Freitag, 16. Mai 2014

Korrekturen


Nicht selten sieht sich euer Kolumnator einerseits mit der Frage konfrontiert, ob "das so richtig" sei. Andererseits habe ich läuten hören, dass Kunden anderer Teams gelegentlich den Wunsch nach "Korrekturen" äußerten, die dann, so die Gerüchte weiter, vom Team durchgeführt würden, ja sogar durchgeführt werden müssten.

Bei uns passiert das ja nie. Nicht, weil wir besser wären. Sondern, weil unsere Kunden so extrem pflegeleicht sind. Denen kann man ein Fragezeichen als Call to Action verkaufen, und sie bedanken sich noch für den Input.

Doch wie gesagt: Leider höre ich, dass das nicht überall so ist. Dies führt stante pede zu der Frage, was denn eine Korrektur eigentlich sei. 

Duden bietet die Bedeutung "Änderung" bzw. "Veränderung", und dagegen ist nichts einzuwenden: Wenn sich Korrekturen in den Jobordner schlängeln, wird bald etwas anders sein, als es bisher war. Doch die Änderung kommt im Duden erst an zweiter Stelle, und dies mit gutem Grund: Wer noch ein paar Bröserln Latein aus dem letzten Jahrhundert herübergerettet hat, der erkennt ohne Weiteres in der "Korrektur" die Wurzel "recte", was natürlich "richtig" heißt. Das ist auch die Erstbedeutung zur Rechten: "Verbesserung", "Berichtigung".

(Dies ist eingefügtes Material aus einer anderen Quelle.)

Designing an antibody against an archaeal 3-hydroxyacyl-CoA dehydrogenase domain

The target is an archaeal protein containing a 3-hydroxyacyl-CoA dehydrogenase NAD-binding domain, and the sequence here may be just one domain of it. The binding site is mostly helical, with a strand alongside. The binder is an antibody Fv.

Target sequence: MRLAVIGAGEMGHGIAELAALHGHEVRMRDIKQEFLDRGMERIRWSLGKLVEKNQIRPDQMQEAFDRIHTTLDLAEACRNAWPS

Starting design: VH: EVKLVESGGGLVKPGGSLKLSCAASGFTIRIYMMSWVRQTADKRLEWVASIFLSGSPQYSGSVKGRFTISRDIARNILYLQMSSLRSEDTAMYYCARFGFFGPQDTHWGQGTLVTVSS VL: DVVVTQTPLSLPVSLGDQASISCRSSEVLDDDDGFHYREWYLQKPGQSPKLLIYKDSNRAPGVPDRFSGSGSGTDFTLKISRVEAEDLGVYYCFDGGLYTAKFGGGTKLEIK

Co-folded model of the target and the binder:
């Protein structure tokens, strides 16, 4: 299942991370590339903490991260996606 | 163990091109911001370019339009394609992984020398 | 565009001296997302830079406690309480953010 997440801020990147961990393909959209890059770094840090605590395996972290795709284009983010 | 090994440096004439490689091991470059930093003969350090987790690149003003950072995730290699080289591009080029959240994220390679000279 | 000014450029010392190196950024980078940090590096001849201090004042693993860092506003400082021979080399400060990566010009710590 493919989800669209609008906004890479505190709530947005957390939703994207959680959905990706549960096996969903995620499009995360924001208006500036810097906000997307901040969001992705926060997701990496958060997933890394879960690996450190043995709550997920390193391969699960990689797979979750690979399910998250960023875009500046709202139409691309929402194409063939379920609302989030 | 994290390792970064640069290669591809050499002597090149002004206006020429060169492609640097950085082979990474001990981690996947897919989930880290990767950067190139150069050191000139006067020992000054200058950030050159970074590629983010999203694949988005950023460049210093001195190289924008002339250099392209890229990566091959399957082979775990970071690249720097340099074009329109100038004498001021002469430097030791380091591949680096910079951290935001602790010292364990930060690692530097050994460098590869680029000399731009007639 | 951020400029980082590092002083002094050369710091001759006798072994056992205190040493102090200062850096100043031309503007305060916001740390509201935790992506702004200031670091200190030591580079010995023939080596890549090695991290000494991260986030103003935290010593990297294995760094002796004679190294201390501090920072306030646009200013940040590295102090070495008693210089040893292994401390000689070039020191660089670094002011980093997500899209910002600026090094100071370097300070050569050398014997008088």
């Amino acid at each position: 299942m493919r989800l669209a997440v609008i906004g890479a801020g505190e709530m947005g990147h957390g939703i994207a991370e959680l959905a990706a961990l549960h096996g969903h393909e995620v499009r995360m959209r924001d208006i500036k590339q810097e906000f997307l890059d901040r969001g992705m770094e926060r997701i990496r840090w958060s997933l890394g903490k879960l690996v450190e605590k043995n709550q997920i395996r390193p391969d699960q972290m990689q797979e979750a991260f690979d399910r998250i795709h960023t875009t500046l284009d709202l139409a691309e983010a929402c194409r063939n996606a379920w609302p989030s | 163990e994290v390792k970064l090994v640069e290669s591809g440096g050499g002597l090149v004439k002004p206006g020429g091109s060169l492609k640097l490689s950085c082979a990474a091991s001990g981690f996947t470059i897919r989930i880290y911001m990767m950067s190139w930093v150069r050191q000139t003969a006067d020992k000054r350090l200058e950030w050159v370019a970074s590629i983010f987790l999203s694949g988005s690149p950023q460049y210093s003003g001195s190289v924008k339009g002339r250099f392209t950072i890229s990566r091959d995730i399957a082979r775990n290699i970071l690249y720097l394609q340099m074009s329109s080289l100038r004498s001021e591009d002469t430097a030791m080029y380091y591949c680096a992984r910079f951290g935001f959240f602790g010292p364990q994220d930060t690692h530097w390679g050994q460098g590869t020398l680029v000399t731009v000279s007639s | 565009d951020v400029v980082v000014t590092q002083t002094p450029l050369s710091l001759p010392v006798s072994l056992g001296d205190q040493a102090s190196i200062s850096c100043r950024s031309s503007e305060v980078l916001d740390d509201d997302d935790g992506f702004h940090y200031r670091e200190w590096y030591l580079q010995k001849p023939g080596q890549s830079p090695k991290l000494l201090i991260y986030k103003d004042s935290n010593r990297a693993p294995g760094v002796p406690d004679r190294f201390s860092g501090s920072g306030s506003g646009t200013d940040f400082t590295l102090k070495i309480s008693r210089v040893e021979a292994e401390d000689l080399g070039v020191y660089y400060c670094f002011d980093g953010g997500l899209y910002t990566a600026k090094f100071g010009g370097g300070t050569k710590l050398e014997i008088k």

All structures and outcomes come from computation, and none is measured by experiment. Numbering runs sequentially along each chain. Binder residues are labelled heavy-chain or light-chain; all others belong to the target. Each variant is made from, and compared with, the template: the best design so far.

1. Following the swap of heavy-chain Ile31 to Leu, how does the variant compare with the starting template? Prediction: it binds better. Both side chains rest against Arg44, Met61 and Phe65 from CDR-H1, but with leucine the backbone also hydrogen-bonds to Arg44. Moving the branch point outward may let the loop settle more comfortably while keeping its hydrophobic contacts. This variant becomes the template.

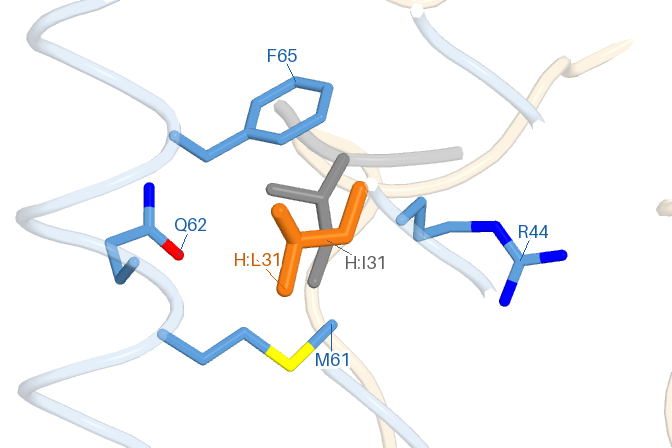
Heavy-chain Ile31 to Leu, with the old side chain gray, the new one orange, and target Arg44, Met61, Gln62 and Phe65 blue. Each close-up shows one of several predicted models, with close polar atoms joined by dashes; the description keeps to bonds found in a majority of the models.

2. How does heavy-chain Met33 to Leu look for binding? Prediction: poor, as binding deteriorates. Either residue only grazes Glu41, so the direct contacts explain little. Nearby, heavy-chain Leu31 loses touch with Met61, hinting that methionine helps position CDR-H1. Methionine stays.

Die Korrektur, so die Nettobotschaft, stellt mithin richtig, was zuvor unrichtig war. Das bedeutet: Wenn uns via Beratung der Wunsch erreicht, das Logo möge zwei Strich nach links und eineinhalb nach unten rutschen und außerdem zehn Prozent vergrößert werden – dann ist dies nicht nur eine Frage des Geschmacks, sondern der sachgerechten (nämlich korrekten!) Anschauung.  Wenn ein alter Satz lautete: "Entdecken Sie zahlreiche attraktive Angebote" und nun neu lauten soll: "Viele verlockende Angebote warten auf Sie" – dann wurde nicht umgeschrieben, sondern die Welt ein Stückchen besser, weil richtiger gemacht. Wäre dem nicht so, dann könnte nicht von einer Korrektur die Rede sein. Eine Korrektur, die nichts besser macht, ist keine und hat also gar nicht stattgefunden. Eine Korrektur, die für die Qualität unerheblich oder gar schädlich ist, wäre ein schwarzes Loch der Kommunikation, das sofort bedrohlich zu wachsen begänne und uns alle zu verschlingen drohte.

Bevor jetzt wer fragt: Natürlich gilt das auch, wenn die CI ein rotes Logo auf Weiß vorsieht und der Kunde gern einen türkisen Verlauf darüber haben will. Es gilt ebenso, wenn "Sie haben viel geleistet und verdienen eine Belohnung" sich verwandeln soll in "Viel geleistet – Belohnung für Sie". Durch all diese Kleinigkeiten gewinnt Kommunikation an Qualität. Denn jede Korrektur ist immer auch eine Verbesserung, allein schon deshalb, weil ein geplagter Mensch sich hingesetzt hat, um sie abzusondern. In Ihr steckt ein Stück vom Nebenmenschen. Das sollten wir honorieren und die Anstrengung würdigen. Bitte dies zu leben.